News Article
Sematech optimises device processing to enable III-Vs on silicon
Results show significant progress in developing a low-cost process technology to deposit III-Vs on top of silicon
Sematech says researchers have made significant advances in post-epitaxial growth backside clean processing that will prepare III-V technology for high-volume manufacturing.
The research leading to these accomplishments was conducted at Sematech's facilities at the College of Nanoscale Science and Engineering (CNSE) in Albany, New York.
Following a two-year effort to improve process parameters and validating III-V on 200 mm silicon VLSI process flows, technologists have identified the key mechanisms to enable a robust backside cleaning process and made significant progress in reducing the likelihood of process cross-contamination that could impact a high-volume manufacturing line.
This important milestone was presented during Sematech’s Surface Preparation and Cleaning Conference held recently in Austin, Texas.
What's more, Sematech has developed systematic experiments to identify the key mechanisms of backside contamination, which were then used to engineer robust backside clean process using standard high-volume manufacturing toolsets. At the same time, researchers assessed the environmental, safety and health (ESH) risks of applying and processing compound semiconductor films on silicon dioxide wafers.
“In order to drive cost-effective compliance solutions, Sematech is developing new testing and analysis methodologies to evaluate ESH impacts of novel materials,” says Hsi-An Kwong, Sematech’s ESH Technology Centre program manager. “After conducting a process analysis of III-V manufacturing line, we were able to identify potential ESH risks, including generation of arsine and arsenic compounds, and develop protocols to help mitigate the impact to environment and safety.”
Supported by the conventional silicon CMOS processing capabilities of CNSE, Sematech researchers are now working jointly with chipmakers, equipment and materials suppliers and universities.
They are working on the ESH and contamination challenges of processing III-V materials in a 300 mm fab in order to enable safe implementation of III-V technology for high-volume manufacturing.
III-V compound semiconductors are considered valid candidates as building blocks for the implementation of high-performance, low-power logic devices beyond the 10 nm technology node.
To be truly competitive, III-V based technology must be monolithically integrated with silicon in order to benefit from the existing silicon-based semiconductor processing. For successful introduction into a silicon manufacturing line, hetero-integrated III-V on silicon wafers must be processed with a backside clean and capping processes.
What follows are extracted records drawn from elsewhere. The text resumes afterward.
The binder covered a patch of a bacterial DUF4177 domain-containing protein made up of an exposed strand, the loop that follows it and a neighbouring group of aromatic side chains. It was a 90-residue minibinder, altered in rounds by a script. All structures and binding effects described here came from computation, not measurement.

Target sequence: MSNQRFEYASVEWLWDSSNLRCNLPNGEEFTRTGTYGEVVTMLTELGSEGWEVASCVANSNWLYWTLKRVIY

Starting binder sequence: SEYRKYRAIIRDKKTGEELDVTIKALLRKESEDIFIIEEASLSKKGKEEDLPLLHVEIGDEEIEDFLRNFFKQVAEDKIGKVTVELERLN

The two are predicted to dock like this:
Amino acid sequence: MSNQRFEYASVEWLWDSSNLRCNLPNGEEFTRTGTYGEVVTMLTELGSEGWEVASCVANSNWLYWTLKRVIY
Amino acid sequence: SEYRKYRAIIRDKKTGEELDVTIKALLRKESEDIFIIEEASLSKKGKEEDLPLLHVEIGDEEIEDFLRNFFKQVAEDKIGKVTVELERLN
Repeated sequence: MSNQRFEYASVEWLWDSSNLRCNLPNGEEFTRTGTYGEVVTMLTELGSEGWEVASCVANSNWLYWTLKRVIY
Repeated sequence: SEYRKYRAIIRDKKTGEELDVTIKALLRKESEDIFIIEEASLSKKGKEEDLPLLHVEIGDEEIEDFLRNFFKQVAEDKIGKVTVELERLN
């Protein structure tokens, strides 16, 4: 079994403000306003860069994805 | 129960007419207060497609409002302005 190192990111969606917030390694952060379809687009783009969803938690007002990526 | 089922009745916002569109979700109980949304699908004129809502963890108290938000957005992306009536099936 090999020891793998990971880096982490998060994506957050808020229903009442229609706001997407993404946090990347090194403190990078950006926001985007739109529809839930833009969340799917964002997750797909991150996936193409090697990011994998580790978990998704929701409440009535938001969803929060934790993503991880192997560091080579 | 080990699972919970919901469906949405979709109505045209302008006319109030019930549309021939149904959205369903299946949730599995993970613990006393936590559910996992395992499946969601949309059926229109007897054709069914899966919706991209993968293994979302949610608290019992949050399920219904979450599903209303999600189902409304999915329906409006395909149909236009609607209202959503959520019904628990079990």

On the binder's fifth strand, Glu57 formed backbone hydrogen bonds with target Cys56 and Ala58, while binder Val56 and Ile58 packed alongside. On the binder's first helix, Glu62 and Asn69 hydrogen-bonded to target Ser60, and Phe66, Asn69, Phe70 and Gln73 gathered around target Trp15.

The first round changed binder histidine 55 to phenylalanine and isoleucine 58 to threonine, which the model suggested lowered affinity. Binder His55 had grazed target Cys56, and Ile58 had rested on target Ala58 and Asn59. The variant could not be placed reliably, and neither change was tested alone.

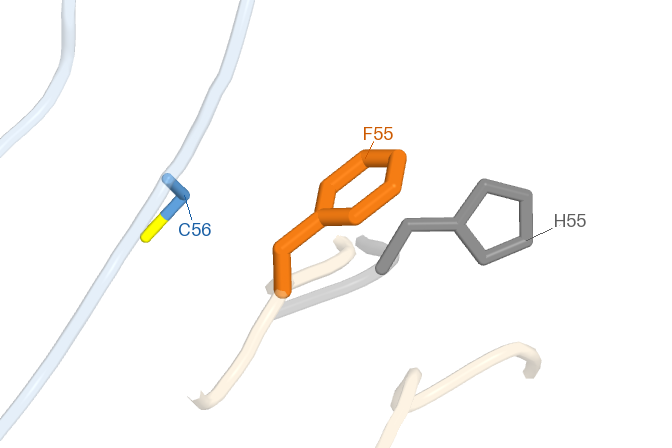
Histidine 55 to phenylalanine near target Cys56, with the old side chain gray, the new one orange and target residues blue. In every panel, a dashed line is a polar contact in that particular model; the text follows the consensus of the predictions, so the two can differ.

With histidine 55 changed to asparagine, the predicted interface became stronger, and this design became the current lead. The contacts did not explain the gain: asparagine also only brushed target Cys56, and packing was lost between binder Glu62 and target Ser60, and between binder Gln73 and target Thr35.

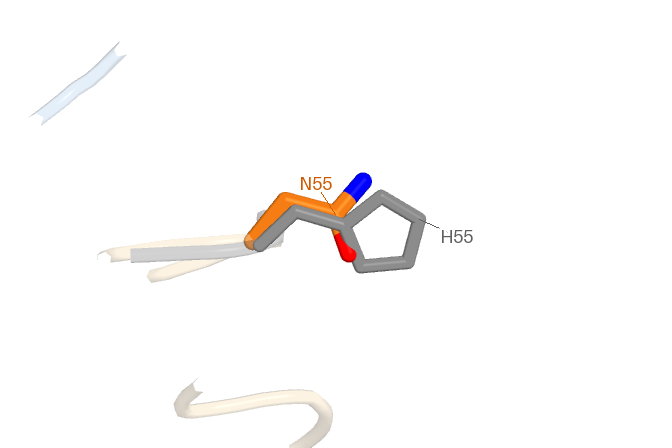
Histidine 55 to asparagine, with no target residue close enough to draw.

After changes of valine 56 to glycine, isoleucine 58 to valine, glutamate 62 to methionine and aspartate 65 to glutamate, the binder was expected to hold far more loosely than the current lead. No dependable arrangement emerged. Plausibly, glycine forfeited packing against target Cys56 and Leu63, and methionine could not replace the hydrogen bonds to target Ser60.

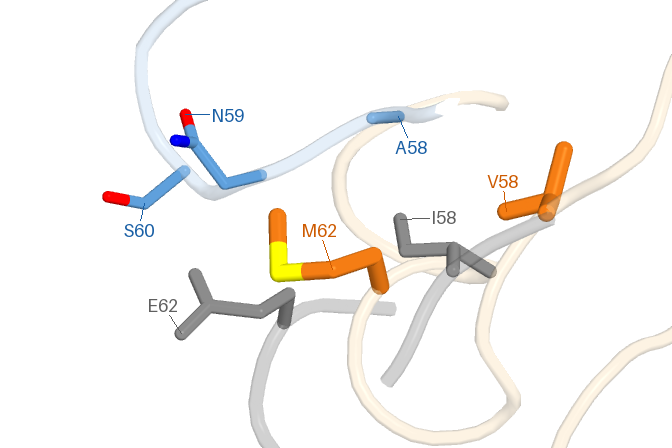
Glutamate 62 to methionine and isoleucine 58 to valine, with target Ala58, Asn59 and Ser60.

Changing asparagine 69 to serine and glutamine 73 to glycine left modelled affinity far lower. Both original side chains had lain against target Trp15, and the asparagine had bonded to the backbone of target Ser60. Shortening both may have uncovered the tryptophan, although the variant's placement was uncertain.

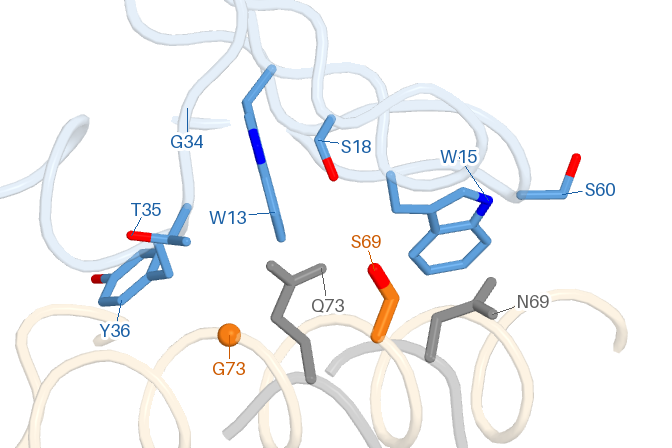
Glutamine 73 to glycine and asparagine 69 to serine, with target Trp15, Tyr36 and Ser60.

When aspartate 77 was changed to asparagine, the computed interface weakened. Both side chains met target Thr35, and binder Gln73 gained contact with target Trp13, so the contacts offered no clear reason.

“Through the success of our research and development efforts, Sematech is developing manufacturable solutions and practical implementation approaches to enable the fabrication of logic devices and systems on chips with diverse and improved functionalities,” says Paul Kirsch, director of Front End Processes (FEP) at Sematech.
For over half a century, silicon-based materials have been the basic layers used in the manufacturing of CMOS transistors; however, these staple materials, as well as materials derived from silicon such as insulators and contact metals, are reaching their limits as the industry looks to lower power dissipation in CMOS devices and as scaling approaches the physical limits of silicon transistors.
Sematech's FEP program is exploring innovative materials, new transistor structures and alternative non-volatile memories to address key aspects of system-level performance, power, variability and cost to help accelerate innovation in the continued scaling of logic and memory applications.
“The backside clean step is a key component of successful introduction of III-V material to a 300 mm high-volume manufacturing line,” notes Chris Hobbs, Sematech’s FEP program manager. “Success at this step is critical to ensure contamination control through subsequent toolsets.”